Synthesis of polyimides containing Tröger's base and triphenylmethane moieties with a tunable fractional free volume for CO2 separation†
Abstract
CO2 separation from natural gas (CO2/CH4) or flue gas (CO2/N2) has a great significance for the sustainable development of the environment and society as well as industrial production. In this work, a series of rigid, bulky triphenylmethane (TPM)-derived diamines with different substituted groups (H, F, CF3, and COOH) were designed and synthesized, and subsequently introduced into the backbone of Tröger's base-based polyimide by a one-step copolymerization. Attributed to the rigid and contorted features of both triphenylmethane and Tröger's base moieties, these polyimides demonstrated simultaneously enhanced stiffness and fractional free volume. Interestingly, the viability of “tunable” fractional free volume for these polyimides could be realized by varying the substituents on the TPM-derived diamines, illustrated by their differentiated densities, fractional free volumes and d-spacings.
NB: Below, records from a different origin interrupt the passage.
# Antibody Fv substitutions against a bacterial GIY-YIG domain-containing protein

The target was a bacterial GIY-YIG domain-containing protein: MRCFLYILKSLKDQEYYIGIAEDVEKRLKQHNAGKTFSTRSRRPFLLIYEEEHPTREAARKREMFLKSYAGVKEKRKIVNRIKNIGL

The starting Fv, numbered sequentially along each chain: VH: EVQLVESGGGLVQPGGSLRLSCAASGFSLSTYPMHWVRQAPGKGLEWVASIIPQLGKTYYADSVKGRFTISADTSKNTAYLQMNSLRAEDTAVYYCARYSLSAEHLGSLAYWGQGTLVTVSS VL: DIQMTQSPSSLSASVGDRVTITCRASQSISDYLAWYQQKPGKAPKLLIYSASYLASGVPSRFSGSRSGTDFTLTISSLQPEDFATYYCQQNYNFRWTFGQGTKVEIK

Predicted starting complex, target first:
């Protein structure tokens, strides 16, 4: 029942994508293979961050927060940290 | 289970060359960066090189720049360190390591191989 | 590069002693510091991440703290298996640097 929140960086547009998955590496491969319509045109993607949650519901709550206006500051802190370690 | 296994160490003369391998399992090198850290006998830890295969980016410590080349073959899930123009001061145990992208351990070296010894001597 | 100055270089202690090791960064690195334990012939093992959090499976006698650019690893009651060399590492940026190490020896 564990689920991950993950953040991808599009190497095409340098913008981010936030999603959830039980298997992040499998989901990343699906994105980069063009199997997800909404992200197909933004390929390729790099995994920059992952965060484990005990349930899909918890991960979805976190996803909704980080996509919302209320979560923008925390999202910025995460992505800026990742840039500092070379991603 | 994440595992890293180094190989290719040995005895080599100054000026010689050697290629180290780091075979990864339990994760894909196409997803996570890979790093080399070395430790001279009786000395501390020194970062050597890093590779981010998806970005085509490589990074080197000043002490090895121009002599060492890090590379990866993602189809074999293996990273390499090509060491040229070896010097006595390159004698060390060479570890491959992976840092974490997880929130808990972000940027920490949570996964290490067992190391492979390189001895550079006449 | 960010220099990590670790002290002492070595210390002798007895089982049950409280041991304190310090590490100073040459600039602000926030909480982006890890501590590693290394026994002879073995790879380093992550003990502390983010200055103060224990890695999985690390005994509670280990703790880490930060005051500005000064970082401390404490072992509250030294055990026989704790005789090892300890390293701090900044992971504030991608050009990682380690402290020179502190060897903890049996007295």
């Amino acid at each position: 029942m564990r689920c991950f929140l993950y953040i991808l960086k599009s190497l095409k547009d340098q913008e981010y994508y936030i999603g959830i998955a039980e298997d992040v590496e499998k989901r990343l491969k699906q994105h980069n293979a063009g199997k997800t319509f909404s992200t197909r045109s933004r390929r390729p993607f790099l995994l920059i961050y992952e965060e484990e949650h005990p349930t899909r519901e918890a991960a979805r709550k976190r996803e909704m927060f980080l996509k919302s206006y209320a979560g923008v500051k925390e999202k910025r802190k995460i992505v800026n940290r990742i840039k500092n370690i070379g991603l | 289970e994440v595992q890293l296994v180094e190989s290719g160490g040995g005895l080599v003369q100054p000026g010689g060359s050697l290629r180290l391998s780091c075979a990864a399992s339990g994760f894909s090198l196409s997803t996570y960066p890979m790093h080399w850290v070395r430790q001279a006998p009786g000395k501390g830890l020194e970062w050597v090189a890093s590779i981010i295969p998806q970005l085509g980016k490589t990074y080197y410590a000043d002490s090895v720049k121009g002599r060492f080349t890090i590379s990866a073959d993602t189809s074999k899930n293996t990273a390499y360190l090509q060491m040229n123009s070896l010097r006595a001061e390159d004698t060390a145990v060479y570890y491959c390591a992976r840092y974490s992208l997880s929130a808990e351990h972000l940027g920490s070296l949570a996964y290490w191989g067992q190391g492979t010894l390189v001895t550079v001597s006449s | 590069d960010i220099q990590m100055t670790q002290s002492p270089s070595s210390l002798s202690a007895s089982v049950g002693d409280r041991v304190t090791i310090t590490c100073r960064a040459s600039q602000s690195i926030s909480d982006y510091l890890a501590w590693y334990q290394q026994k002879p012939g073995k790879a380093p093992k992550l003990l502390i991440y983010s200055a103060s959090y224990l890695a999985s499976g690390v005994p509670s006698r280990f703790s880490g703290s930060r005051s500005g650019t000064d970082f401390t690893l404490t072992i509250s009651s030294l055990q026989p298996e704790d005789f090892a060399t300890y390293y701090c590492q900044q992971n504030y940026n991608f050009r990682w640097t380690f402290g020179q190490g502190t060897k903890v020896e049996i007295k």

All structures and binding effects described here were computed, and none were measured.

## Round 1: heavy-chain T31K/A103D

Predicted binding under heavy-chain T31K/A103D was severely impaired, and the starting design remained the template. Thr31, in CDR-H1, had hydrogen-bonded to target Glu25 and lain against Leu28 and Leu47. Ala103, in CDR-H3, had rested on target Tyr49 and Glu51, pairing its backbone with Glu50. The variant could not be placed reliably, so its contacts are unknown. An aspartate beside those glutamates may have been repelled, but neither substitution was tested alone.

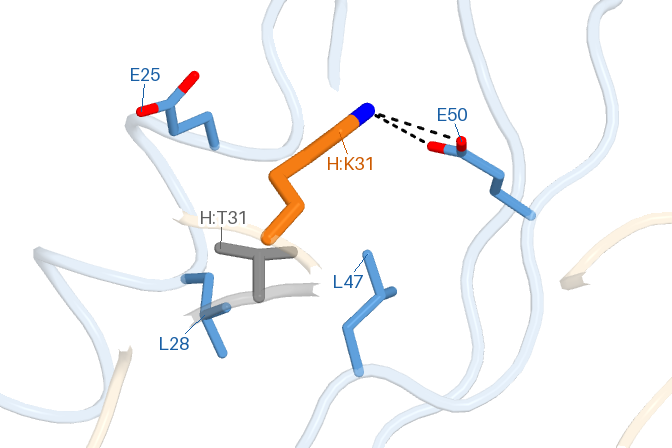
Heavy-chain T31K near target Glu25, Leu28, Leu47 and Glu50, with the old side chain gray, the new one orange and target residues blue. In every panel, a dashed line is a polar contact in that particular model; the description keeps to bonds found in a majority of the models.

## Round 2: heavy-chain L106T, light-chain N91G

The resulting membranes presented greatly improved separation performance for some important industrial gas pairs, such as CO2 removal from CH4 or N2. Typically, the POLY-CF3 membrane with a CF3 pendant group exhibited a largest CO2 permeability of 187.1 Barrer, almost 23 fold higher than the commercial Matrimid® 5218, accompanied by comparable CO2/CH4 ideal selectivity (30.7 vs. 34.9) while the strong interactions between CO2 and the carboxylic acid groups in the POLY-COOH membrane increased the solubility selectivity, resulting in the highest CO2/CH4 and CO2/N2 ideal selectivities.